Have you ever read Casual Lex by Webb B. Garrison?
There are all sorts of sayings and terms explained.

Also, I found this cool place:
The Phrase Finder

There are TONS of obscure sayings there. Like....

The Phrase Finder wrote:At one fell swoop

Meaning
Suddenly; in a single action.

Origin
This is one of those phrases that we may have picked up early in our learning of the language and probably worked out its meaning from the context we heard it in, without any clear understanding of what each word meant. Most native English speakers could say what it means but, if we look at it out of context, it doesn't appear to make a great deal of sense. That lack of understanding of the words in the phrase is undoubtedly the reason that this is often misspelled, for example, 'at one fail swoop', or even, with some more justification as it might be though to relate to birds, 'one fowl swoop'. It isn't difficult to find examples of 'one foul swoop'. 'Stoop' is sometimes substitued for 'swoop' in all of the above variants, again drawing on avian imagery.

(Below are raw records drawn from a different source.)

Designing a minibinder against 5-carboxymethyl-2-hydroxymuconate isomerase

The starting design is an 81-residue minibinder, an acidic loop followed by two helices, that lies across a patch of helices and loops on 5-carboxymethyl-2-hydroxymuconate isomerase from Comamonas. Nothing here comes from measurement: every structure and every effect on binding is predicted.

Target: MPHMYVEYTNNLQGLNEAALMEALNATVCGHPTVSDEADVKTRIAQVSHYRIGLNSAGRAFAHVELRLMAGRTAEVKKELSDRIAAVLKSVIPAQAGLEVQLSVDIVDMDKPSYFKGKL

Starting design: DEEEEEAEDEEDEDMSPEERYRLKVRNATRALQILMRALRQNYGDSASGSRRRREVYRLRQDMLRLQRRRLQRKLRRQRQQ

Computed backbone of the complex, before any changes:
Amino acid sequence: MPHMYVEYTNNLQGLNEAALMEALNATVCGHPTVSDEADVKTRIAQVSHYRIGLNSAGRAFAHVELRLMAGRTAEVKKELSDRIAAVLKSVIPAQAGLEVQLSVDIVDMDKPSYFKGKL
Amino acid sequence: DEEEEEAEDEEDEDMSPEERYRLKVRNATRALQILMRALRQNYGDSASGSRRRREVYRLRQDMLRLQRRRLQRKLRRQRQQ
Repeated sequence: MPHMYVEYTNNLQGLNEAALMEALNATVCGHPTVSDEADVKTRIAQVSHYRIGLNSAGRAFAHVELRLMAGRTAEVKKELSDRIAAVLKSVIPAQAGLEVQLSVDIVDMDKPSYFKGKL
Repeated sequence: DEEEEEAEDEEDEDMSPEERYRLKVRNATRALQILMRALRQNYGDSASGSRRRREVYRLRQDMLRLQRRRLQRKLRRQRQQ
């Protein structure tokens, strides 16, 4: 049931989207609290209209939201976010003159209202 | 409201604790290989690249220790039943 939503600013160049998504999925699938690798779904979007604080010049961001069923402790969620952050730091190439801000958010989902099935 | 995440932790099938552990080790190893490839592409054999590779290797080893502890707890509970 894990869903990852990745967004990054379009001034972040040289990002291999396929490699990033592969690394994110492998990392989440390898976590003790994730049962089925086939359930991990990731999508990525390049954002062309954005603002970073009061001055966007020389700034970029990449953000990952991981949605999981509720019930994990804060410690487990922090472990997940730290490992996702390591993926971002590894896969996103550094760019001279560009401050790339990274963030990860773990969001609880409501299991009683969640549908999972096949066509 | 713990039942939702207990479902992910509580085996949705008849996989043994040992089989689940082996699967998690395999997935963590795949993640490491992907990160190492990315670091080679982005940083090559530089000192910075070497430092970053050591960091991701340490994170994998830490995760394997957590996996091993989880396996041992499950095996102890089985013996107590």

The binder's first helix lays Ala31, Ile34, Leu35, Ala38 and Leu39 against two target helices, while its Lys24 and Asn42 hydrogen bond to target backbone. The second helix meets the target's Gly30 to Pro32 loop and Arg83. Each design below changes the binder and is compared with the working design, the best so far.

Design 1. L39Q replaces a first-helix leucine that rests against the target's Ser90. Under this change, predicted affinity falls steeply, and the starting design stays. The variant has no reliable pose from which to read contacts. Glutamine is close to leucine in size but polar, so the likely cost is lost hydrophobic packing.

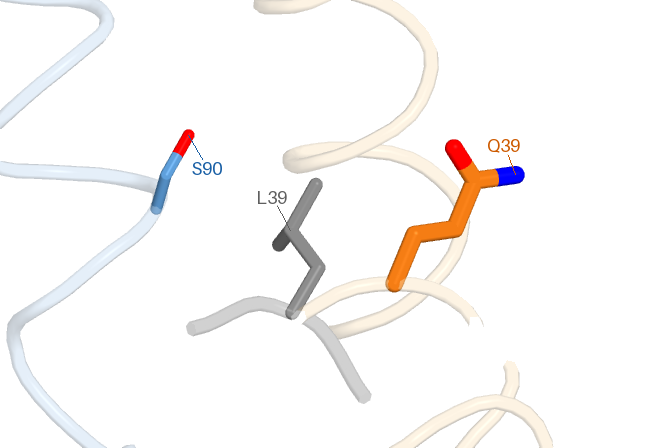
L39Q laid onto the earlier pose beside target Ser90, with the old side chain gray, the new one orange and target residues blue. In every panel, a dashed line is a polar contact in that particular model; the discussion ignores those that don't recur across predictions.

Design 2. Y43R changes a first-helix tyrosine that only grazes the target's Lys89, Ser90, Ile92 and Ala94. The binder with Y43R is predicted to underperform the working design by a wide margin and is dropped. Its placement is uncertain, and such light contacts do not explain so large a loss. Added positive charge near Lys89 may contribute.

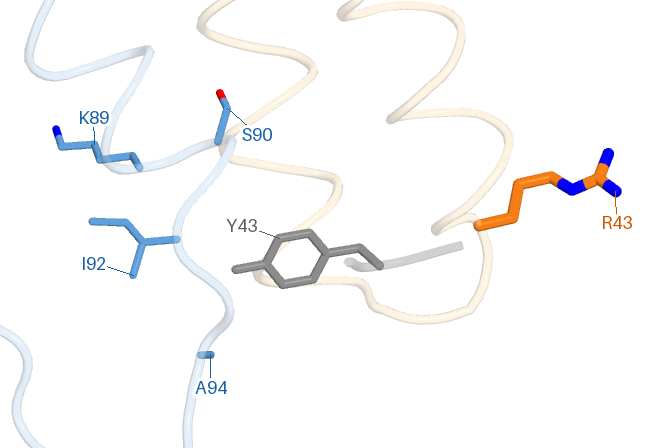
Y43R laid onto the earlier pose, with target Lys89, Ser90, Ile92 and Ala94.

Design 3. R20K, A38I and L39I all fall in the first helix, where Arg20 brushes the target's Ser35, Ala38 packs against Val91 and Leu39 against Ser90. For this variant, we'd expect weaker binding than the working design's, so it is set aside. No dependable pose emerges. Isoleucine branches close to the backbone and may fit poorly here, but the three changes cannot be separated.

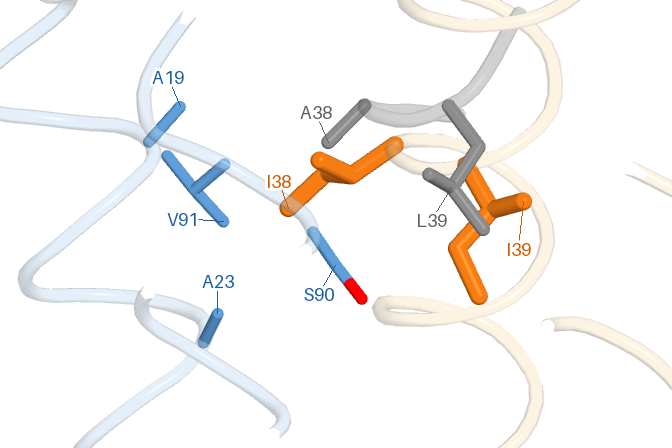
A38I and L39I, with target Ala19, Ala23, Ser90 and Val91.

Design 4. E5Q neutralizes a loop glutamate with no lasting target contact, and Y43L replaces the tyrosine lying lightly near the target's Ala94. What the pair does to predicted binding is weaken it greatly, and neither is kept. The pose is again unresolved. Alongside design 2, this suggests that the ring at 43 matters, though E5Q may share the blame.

So, what's that 'fell'? We use the word in a variety of ways: to chop, as in fell a tree; a moorland or mountain, like those in the northern UK; the past tense of fall, as 'he fell over'. None of those seem to make sense in this phrase and indeed the 'fell' here is none of those. It's an old word, in use by the 13th century, that's now fallen out of use apart from in this phrase and as the common root of the term 'felon'. The Oxford English Dictionary defines fell as meaning 'fierce, savage; cruel, ruthless; dreadful, terrible', which is pretty unambiguous.

Shakespeare either coined the phrase, or gave it circulation, in Macbeth, 1605:

MACDUFF: [on hearing that his family and servants have all been killed]

All my pretty ones?
Did you say all? O hell-kite! All?
What, all my pretty chickens and their dam
At one fell swoop?

The kite referred to is a hunting bird, like the Red Kite, which was common in England in Tudor times and is now making a welcome return after near extinction in the 20th century. The swoop (or stoop as is now said) is the rapid descent made by the bird when capturing prey.

Shakespeare used the imagery of a hunting bird's 'fell swoop' to indicate the ruthless and deadly attack by Macbeth's agents.

In the intervening years we have rather lost the original meaning and use it now to convey suddenness rather than savagery.